“Waiting (Wind of Change),” a poem by Janet Grace Riehl
In just a few days I’m making a huge move in my life and where I live. I’ll be moving from Lake County in Northern California to St. Louis, Missouri where I’ll just be an hour away from my father. Pop, 91, lives just across the river in SW Illinois, about 6 miles upriver from Alton, on the bluffs above the Mississippi River. I’ll be able to visit him every week, and still have a space of my own. My room is still there in his house for when I come to visit him.
I wrote this poem, “Waiting (Wind of Change)” last spring…knowing something was coming, something good, but I didn’t know what. Here it is now, right upon me, and the poem becomes teacher, friend, and voice of how I feel: openness and possibility…yet, vulnerable. I must remember that I am supported by Spirit. –JGR
WAITING (WIND OF CHANGE)
The wind comes up and blows the house down,
blows the house down, blows the house down.
But, when I look around, I cannot see the house.

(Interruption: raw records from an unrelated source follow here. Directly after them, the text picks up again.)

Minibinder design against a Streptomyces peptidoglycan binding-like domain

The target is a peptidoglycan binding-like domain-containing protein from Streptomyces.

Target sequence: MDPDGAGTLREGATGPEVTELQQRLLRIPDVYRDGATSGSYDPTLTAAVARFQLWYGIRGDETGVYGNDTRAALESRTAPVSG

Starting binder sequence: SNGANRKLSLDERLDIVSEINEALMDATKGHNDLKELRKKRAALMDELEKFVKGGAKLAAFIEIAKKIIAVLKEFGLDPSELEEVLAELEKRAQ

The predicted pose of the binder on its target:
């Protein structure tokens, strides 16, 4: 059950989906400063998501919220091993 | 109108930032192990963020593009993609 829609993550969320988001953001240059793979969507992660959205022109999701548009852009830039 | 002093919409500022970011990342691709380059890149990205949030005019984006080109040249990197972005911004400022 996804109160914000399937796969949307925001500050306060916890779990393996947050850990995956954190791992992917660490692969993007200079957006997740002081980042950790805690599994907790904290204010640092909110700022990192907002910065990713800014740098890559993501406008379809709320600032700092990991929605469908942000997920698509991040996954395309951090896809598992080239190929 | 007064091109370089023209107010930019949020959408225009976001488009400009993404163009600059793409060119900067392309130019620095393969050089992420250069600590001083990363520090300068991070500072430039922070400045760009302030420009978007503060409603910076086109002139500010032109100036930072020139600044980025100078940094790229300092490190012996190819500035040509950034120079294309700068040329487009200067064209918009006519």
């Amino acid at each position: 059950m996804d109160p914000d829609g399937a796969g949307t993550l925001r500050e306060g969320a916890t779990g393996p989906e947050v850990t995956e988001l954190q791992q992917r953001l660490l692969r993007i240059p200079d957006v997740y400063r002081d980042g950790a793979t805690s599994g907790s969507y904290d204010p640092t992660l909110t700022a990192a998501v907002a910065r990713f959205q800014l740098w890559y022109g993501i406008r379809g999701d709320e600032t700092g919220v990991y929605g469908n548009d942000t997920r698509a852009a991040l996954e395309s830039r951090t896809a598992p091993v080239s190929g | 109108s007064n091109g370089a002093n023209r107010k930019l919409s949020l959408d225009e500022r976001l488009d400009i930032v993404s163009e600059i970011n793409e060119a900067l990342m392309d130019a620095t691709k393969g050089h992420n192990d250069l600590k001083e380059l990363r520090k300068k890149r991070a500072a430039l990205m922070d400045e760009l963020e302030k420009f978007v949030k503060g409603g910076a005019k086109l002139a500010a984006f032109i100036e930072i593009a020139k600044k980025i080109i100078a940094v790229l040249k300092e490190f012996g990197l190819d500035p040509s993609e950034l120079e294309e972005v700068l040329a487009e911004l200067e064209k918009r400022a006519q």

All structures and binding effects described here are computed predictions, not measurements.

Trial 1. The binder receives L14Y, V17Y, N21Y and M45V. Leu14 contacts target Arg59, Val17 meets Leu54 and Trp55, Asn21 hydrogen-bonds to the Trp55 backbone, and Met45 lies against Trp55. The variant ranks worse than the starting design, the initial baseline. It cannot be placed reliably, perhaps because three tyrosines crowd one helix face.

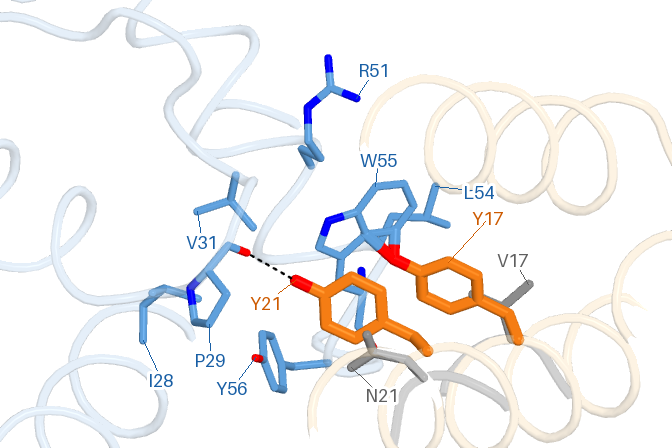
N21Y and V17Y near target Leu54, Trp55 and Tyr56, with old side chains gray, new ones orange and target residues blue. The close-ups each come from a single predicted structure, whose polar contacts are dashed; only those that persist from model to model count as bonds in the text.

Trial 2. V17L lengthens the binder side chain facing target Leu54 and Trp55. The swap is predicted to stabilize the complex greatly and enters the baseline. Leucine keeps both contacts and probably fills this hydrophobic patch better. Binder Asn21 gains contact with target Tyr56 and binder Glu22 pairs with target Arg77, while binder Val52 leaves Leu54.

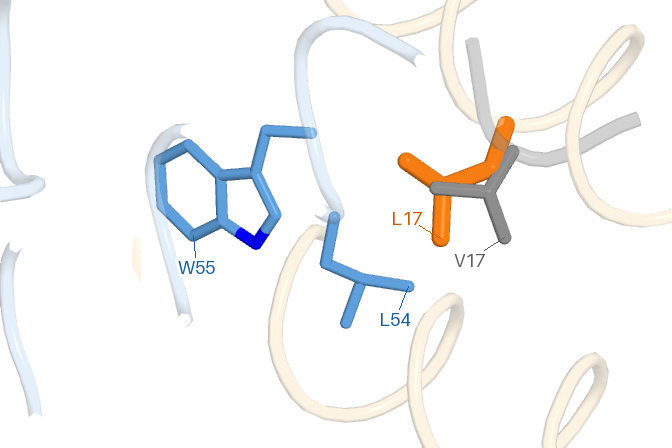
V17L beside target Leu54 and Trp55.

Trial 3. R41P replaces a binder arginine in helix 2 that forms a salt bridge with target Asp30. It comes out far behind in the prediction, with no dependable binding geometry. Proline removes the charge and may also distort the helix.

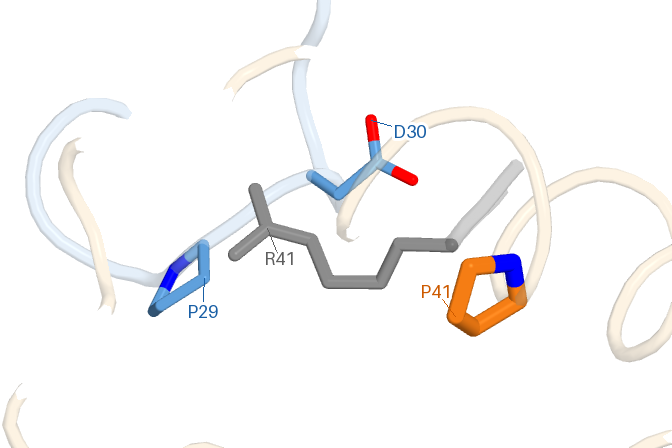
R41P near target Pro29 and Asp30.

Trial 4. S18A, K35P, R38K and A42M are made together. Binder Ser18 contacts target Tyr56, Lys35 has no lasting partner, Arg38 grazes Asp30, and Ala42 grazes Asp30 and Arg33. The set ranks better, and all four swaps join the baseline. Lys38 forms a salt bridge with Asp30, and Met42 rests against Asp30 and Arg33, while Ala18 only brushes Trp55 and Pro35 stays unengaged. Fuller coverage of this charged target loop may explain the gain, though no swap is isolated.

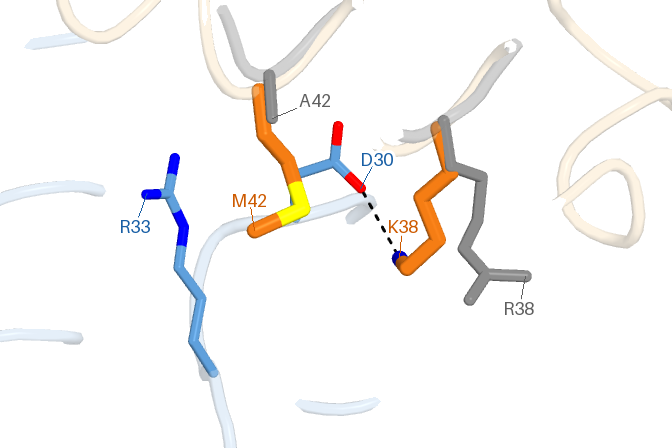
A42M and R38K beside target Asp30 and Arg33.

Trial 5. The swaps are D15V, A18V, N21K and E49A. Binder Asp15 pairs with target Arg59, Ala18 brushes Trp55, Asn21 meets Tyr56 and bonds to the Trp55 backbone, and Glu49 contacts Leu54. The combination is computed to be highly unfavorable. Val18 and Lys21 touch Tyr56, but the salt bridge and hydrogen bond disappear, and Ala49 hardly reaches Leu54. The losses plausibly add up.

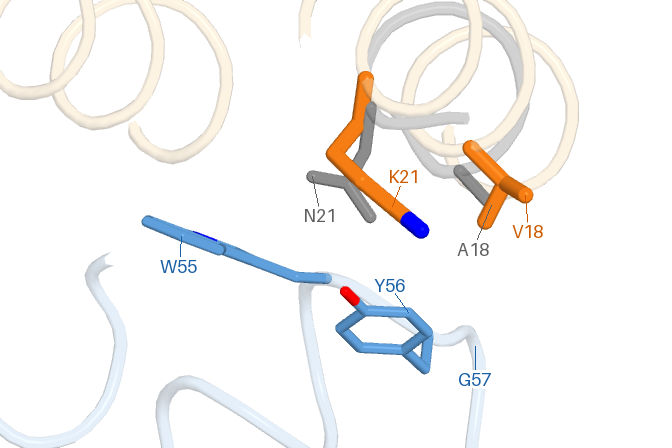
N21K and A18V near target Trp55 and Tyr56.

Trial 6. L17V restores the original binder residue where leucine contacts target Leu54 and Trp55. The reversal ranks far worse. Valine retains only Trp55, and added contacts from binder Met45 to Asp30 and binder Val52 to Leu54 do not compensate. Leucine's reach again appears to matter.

I cannot see the timbers that supported the house.
I cannot see the joists that bound the timbers.
I can only see the doors.
The doors open onto the space where the house was.
I open the front door, heavy with carving of curled vines.
I open and walk through that door.
The wind blows through with me,
dusting away my footprints so tidily, like a French maid.
I walk to the library door and open its light maple panels.
Stride to the place where the shelves were and take out a phantom book to read.
It’s title imprinted in disappearing ink.
The winding air moves through the house to the stairway up to my old room.
I open its white door with black enamel handle
and sit down in a wispy rocker of breeze.
Waiting.
Yes, the doors! It’s the doors to focus on during the times of change nd moving. Everthing else may fall away, but if you can walk through the doors, then you’ll be fine, Janet. Good luck in all that you are doing and your new home that you are going to.
Janet,
A warm wish of welcome to you in your new home. A big change! Isn’t it interesting how our creative side seems to know things before ‘we’ do? The house was gone, but doors were still there. I love how you described the doors…and that they always opened for you, too.